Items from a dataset
--------------------------------------------------

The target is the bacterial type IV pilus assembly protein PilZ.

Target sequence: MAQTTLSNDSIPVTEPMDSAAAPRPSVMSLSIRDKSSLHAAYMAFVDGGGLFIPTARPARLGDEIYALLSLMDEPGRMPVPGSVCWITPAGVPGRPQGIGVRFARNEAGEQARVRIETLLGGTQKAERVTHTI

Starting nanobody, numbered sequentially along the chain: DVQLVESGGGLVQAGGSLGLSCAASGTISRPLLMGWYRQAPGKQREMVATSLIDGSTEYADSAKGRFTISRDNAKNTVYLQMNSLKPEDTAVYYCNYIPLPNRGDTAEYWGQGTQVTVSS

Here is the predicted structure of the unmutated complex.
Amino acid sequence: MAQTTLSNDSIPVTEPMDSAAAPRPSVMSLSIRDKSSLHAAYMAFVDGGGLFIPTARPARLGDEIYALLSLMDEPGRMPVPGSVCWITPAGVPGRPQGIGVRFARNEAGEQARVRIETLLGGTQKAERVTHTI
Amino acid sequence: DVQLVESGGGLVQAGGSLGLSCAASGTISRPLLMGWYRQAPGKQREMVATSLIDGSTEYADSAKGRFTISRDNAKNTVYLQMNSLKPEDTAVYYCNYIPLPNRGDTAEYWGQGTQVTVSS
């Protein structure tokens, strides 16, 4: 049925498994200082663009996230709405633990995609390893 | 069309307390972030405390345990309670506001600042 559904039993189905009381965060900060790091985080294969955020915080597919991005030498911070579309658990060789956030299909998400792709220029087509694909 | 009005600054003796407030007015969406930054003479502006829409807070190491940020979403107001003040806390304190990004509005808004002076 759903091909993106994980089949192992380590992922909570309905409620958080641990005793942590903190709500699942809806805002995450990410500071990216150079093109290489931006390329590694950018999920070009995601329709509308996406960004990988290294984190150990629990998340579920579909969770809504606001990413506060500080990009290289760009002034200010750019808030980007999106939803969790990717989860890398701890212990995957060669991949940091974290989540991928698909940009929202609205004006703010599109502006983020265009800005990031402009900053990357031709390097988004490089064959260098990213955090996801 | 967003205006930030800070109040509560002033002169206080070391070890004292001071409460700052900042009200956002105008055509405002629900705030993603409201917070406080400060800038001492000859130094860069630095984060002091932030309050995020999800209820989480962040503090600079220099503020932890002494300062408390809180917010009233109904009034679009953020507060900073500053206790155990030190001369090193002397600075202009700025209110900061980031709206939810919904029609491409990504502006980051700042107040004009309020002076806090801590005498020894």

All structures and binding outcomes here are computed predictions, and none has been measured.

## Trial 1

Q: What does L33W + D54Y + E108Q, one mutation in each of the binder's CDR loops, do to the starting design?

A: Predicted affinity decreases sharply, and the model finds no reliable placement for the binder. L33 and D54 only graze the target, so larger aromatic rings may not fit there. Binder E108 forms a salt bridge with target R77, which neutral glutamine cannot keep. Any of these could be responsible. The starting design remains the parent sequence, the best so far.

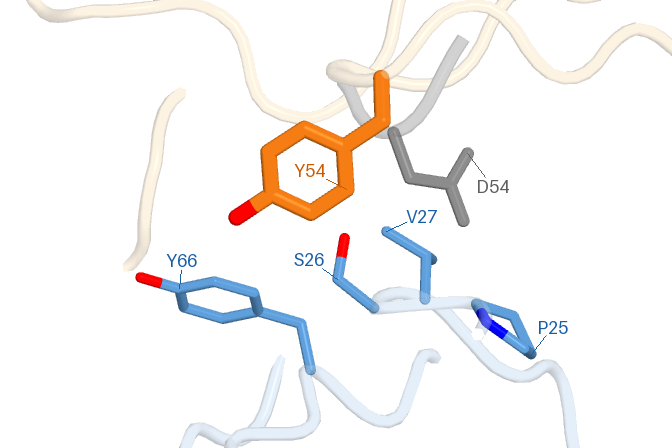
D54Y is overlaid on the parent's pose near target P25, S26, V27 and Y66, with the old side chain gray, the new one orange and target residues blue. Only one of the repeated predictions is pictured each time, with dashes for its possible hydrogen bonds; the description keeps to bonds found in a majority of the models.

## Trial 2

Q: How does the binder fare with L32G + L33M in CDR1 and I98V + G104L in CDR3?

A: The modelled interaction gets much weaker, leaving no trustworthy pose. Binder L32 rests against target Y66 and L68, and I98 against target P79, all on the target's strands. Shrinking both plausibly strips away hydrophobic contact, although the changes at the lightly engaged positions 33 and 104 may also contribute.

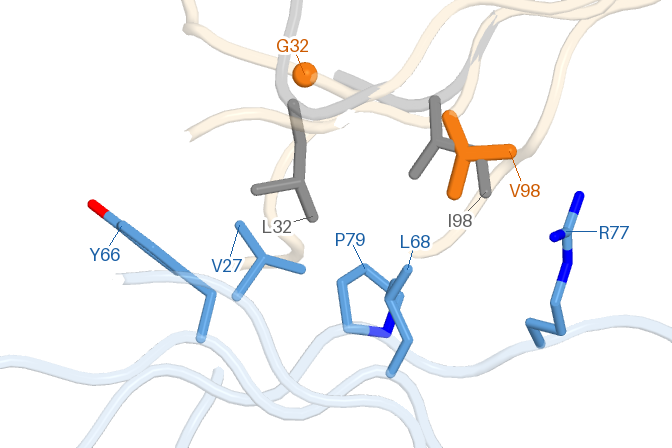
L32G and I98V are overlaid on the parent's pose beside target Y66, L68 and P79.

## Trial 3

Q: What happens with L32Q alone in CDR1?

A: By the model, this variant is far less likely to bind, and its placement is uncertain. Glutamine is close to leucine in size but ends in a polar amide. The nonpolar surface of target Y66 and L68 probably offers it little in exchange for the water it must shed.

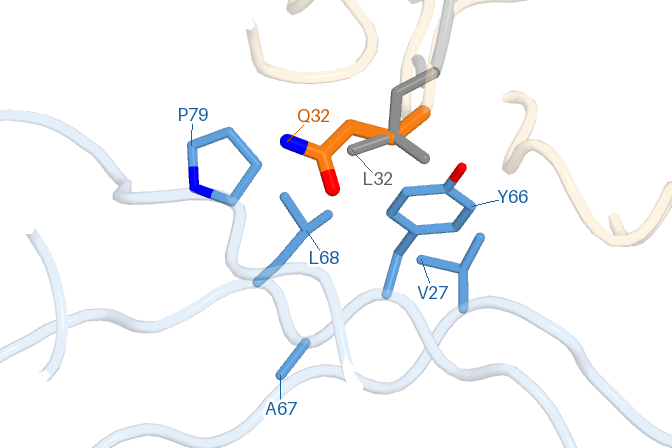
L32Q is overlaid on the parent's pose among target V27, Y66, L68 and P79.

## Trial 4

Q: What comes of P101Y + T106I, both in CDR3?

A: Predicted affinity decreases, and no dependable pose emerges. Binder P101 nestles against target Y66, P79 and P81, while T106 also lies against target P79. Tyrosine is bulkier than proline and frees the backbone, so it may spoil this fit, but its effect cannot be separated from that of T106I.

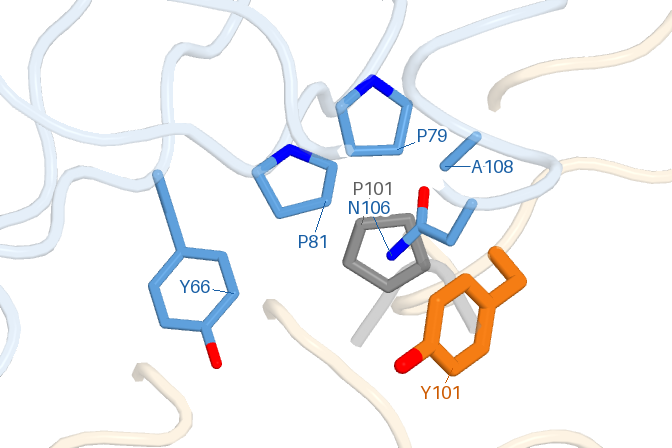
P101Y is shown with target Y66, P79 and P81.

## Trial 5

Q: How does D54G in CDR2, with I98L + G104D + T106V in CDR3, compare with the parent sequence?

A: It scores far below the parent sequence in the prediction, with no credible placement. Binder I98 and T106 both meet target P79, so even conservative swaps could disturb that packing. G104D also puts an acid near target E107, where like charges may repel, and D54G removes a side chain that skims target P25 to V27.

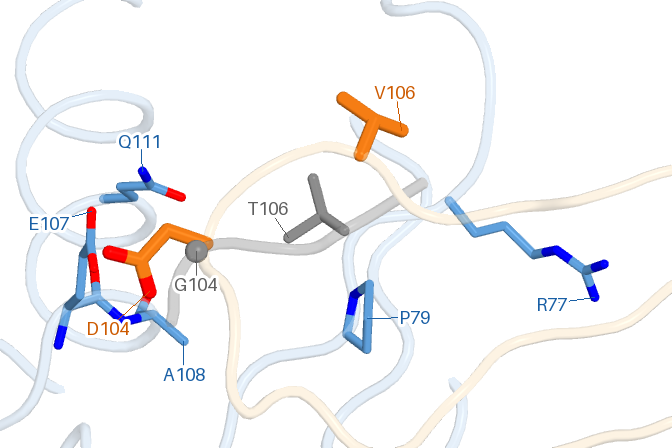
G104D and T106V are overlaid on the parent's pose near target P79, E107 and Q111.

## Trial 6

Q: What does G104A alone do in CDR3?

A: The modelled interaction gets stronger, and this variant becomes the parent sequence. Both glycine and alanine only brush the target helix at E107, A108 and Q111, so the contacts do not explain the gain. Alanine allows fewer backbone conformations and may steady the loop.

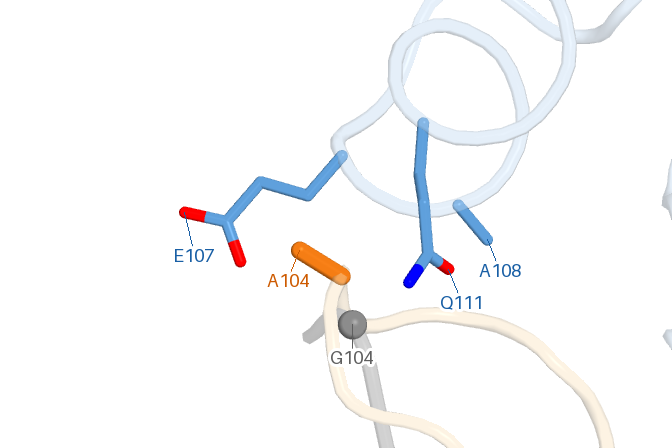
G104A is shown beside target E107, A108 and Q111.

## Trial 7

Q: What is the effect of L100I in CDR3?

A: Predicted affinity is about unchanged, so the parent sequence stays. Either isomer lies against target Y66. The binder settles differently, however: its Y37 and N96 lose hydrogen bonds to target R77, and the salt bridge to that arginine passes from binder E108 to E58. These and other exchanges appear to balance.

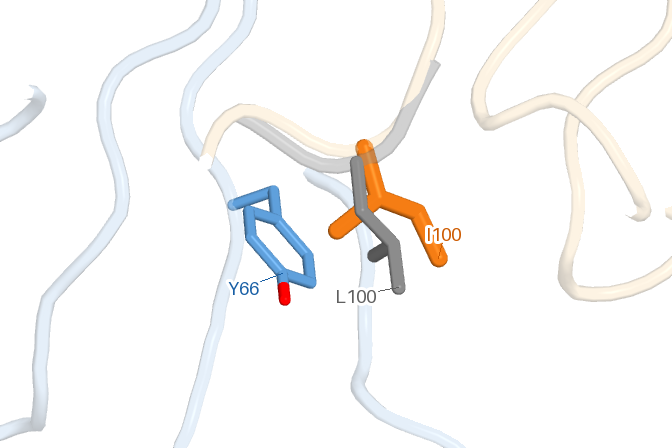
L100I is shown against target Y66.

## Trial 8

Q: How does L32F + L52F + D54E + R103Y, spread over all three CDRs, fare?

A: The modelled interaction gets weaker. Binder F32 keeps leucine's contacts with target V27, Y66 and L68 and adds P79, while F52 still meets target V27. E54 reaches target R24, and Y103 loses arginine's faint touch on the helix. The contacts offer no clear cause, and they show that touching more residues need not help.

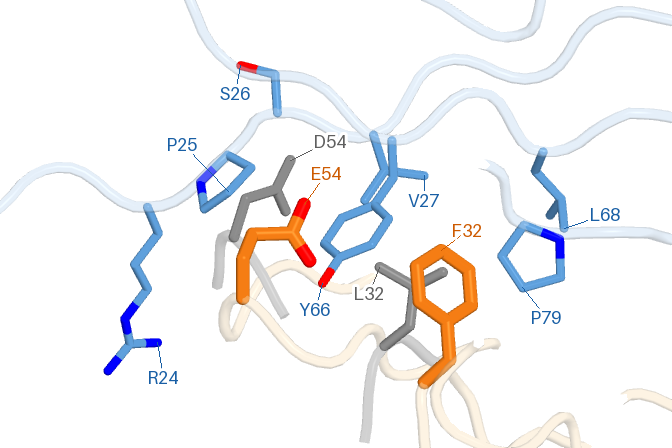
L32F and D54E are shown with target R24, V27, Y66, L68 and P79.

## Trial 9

--------------------------------------------------

- WORK INSTRUCTION -
Give back an exact reproduction of the entries, with all pictures excluded.

- WRITTEN ANSWER -
The target is the bacterial type IV pilus assembly protein PilZ.

Target sequence: MAQTTLSNDSIPVTEPMDSAAAPRPSVMSLSIRDKSSLHAAYMAFVDGGGLFIPTARPARLGDEIYALLSLMDEPGRMPVPGSVCWITPAGVPGRPQGIGVRFARNEAGEQARVRIETLLGGTQKAERVTHTI

Starting nanobody, numbered sequentially along the chain: DVQLVESGGGLVQAGGSLGLSCAASGTISRPLLMGWYRQAPGKQREMVATSLIDGSTEYADSAKGRFTISRDNAKNTVYLQMNSLKPEDTAVYYCNYIPLPNRGDTAEYWGQGTQVTVSS

Here is the predicted structure of the unmutated complex.
Amino acid sequence: MAQTTLSNDSIPVTEPMDSAAAPRPSVMSLSIRDKSSLHAAYMAFVDGGGLFIPTARPARLGDEIYALLSLMDEPGRMPVPGSVCWITPAGVPGRPQGIGVRFARNEAGEQARVRIETLLGGTQKAERVTHTI
Amino acid sequence: DVQLVESGGGLVQAGGSLGLSCAASGTISRPLLMGWYRQAPGKQREMVATSLIDGSTEYADSAKGRFTISRDNAKNTVYLQMNSLKPEDTAVYYCNYIPLPNRGDTAEYWGQGTQVTVSS
């Protein structure tokens, strides 16, 4: 049925498994200082663009996230709405633990995609390893 | 069309307390972030405390345990309670506001600042 559904039993189905009381965060900060790091985080294969955020915080597919991005030498911070579309658990060789956030299909998400792709220029087509694909 | 009005600054003796407030007015969406930054003479502006829409807070190491940020979403107001003040806390304190990004509005808004002076 759903091909993106994980089949192992380590992922909570309905409620958080641990005793942590903190709500699942809806805002995450990410500071990216150079093109290489931006390329590694950018999920070009995601329709509308996406960004990988290294984190150990629990998340579920579909969770809504606001990413506060500080990009290289760009002034200010750019808030980007999106939803969790990717989860890398701890212990995957060669991949940091974290989540991928698909940009929202609205004006703010599109502006983020265009800005990031402009900053990357031709390097988004490089064959260098990213955090996801 | 967003205006930030800070109040509560002033002169206080070391070890004292001071409460700052900042009200956002105008055509405002629900705030993603409201917070406080400060800038001492000859130094860069630095984060002091932030309050995020999800209820989480962040503090600079220099503020932890002494300062408390809180917010009233109904009034679009953020507060900073500053206790155990030190001369090193002397600075202009700025209110900061980031709206939810919904029609491409990504502006980051700042107040004009309020002076806090801590005498020894």

All structures and binding outcomes here are computed predictions, and none has been measured.

## Trial 1

Q: What does L33W + D54Y + E108Q, one mutation in each of the binder's CDR loops, do to the starting design?

A: Predicted affinity decreases sharply, and the model finds no reliable placement for the binder. L33 and D54 only graze the target, so larger aromatic rings may not fit there. Binder E108 forms a salt bridge with target R77, which neutral glutamine cannot keep. Any of these could be responsible. The starting design remains the parent sequence, the best so far.

D54Y is overlaid on the parent's pose near target P25, S26, V27 and Y66, with the old side chain gray, the new one orange and target residues blue. Only one of the repeated predictions is pictured each time, with dashes for its possible hydrogen bonds; the description keeps to bonds found in a majority of the models.

## Trial 2

Q: How does the binder fare with L32G + L33M in CDR1 and I98V + G104L in CDR3?

A: The modelled interaction gets much weaker, leaving no trustworthy pose. Binder L32 rests against target Y66 and L68, and I98 against target P79, all on the target's strands. Shrinking both plausibly strips away hydrophobic contact, although the changes at the lightly engaged positions 33 and 104 may also contribute.

L32G and I98V are overlaid on the parent's pose beside target Y66, L68 and P79.

## Trial 3

Q: What happens with L32Q alone in CDR1?

A: By the model, this variant is far less likely to bind, and its placement is uncertain. Glutamine is close to leucine in size but ends in a polar amide. The nonpolar surface of target Y66 and L68 probably offers it little in exchange for the water it must shed.

L32Q is overlaid on the parent's pose among target V27, Y66, L68 and P79.

## Trial 4

Q: What comes of P101Y + T106I, both in CDR3?

A: Predicted affinity decreases, and no dependable pose emerges. Binder P101 nestles against target Y66, P79 and P81, while T106 also lies against target P79. Tyrosine is bulkier than proline and frees the backbone, so it may spoil this fit, but its effect cannot be separated from that of T106I.

P101Y is shown with target Y66, P79 and P81.

## Trial 5

Q: How does D54G in CDR2, with I98L + G104D + T106V in CDR3, compare with the parent sequence?

A: It scores far below the parent sequence in the prediction, with no credible placement. Binder I98 and T106 both meet target P79, so even conservative swaps could disturb that packing. G104D also puts an acid near target E107, where like charges may repel, and D54G removes a side chain that skims target P25 to V27.

G104D and T106V are overlaid on the parent's pose near target P79, E107 and Q111.

## Trial 6

Q: What does G104A alone do in CDR3?

A: The modelled interaction gets stronger, and this variant becomes the parent sequence. Both glycine and alanine only brush the target helix at E107, A108 and Q111, so the contacts do not explain the gain. Alanine allows fewer backbone conformations and may steady the loop.

G104A is shown beside target E107, A108 and Q111.

## Trial 7

Q: What is the effect of L100I in CDR3?

A: Predicted affinity is about unchanged, so the parent sequence stays. Either isomer lies against target Y66. The binder settles differently, however: its Y37 and N96 lose hydrogen bonds to target R77, and the salt bridge to that arginine passes from binder E108 to E58. These and other exchanges appear to balance.

L100I is shown against target Y66.

## Trial 8

Q: How does L32F + L52F + D54E + R103Y, spread over all three CDRs, fare?

A: The modelled interaction gets weaker. Binder F32 keeps leucine's contacts with target V27, Y66 and L68 and adds P79, while F52 still meets target V27. E54 reaches target R24, and Y103 loses arginine's faint touch on the helix. The contacts offer no clear cause, and they show that touching more residues need not help.

L32F and D54E are shown with target R24, V27, Y66, L68 and P79.

## Trial 9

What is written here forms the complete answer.